TO DO —
Scan the listing below for the string "Predicted" and copy each line where it turns up.

RECORDED INFORMATION —
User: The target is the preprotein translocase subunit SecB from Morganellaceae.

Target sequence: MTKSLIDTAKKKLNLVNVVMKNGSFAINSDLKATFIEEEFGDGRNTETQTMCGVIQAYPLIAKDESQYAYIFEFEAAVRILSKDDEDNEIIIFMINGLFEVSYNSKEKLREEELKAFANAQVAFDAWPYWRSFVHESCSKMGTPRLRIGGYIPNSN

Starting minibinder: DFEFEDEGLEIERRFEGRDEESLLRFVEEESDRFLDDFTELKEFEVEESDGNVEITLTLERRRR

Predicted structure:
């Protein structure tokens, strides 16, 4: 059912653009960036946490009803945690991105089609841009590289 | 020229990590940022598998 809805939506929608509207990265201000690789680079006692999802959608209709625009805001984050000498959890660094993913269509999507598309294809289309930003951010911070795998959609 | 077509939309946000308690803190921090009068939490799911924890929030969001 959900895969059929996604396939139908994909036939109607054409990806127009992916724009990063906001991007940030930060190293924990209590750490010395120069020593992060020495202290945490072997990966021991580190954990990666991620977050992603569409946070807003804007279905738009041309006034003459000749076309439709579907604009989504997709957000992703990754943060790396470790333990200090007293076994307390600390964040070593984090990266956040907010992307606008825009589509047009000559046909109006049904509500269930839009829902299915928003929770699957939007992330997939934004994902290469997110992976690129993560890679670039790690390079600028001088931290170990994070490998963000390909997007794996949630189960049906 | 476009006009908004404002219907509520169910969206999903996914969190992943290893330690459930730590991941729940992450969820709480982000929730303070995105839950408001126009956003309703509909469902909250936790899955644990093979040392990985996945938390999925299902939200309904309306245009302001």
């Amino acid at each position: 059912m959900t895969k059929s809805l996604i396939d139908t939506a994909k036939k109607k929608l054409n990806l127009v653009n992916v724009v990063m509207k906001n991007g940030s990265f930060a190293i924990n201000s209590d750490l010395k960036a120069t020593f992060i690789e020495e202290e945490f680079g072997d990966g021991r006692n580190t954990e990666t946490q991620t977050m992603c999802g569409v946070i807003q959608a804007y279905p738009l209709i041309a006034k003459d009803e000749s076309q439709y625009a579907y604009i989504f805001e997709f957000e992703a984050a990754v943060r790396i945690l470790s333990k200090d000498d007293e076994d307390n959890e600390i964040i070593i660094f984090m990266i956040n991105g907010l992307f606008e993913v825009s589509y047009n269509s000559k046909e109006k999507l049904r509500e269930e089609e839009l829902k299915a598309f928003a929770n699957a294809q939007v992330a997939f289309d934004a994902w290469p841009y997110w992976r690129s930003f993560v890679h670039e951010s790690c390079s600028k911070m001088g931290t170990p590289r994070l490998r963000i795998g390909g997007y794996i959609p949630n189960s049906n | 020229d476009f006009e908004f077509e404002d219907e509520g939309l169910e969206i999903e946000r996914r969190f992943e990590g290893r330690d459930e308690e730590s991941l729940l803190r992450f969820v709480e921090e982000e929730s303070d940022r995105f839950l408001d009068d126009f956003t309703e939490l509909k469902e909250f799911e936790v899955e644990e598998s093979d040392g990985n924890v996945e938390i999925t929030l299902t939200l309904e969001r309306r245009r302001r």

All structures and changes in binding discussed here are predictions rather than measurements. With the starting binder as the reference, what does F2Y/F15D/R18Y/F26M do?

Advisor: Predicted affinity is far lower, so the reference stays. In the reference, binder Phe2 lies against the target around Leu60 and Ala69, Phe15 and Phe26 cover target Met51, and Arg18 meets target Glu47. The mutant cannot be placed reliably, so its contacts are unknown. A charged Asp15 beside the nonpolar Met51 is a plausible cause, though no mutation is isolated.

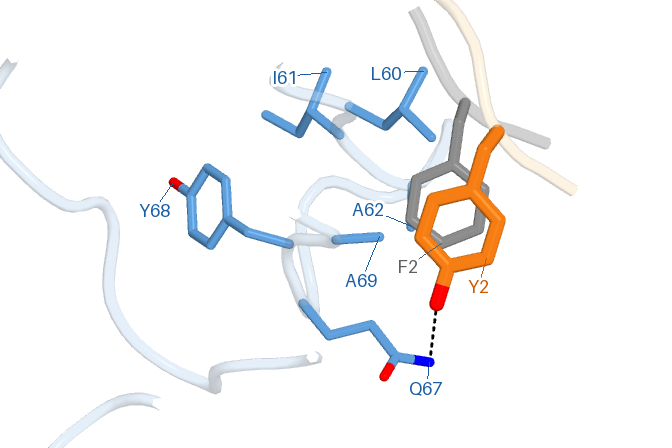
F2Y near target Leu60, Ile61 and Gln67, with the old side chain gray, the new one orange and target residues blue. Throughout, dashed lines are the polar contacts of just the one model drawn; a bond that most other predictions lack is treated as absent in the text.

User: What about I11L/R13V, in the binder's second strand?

YOUR RESPONSE —
Predicted structure:
Advisor: Predicted affinity is far lower, so the reference stays. In the reference, binder Phe2 lies against the target around Leu60 and Ala69, Phe15 and Phe26 cover target Met51, and Arg18 meets target Glu47. The mutant cannot be placed reliably, so its contacts are unknown. A charged Asp15 beside the nonpolar Met51 is a plausible cause, though no mutation is isolated.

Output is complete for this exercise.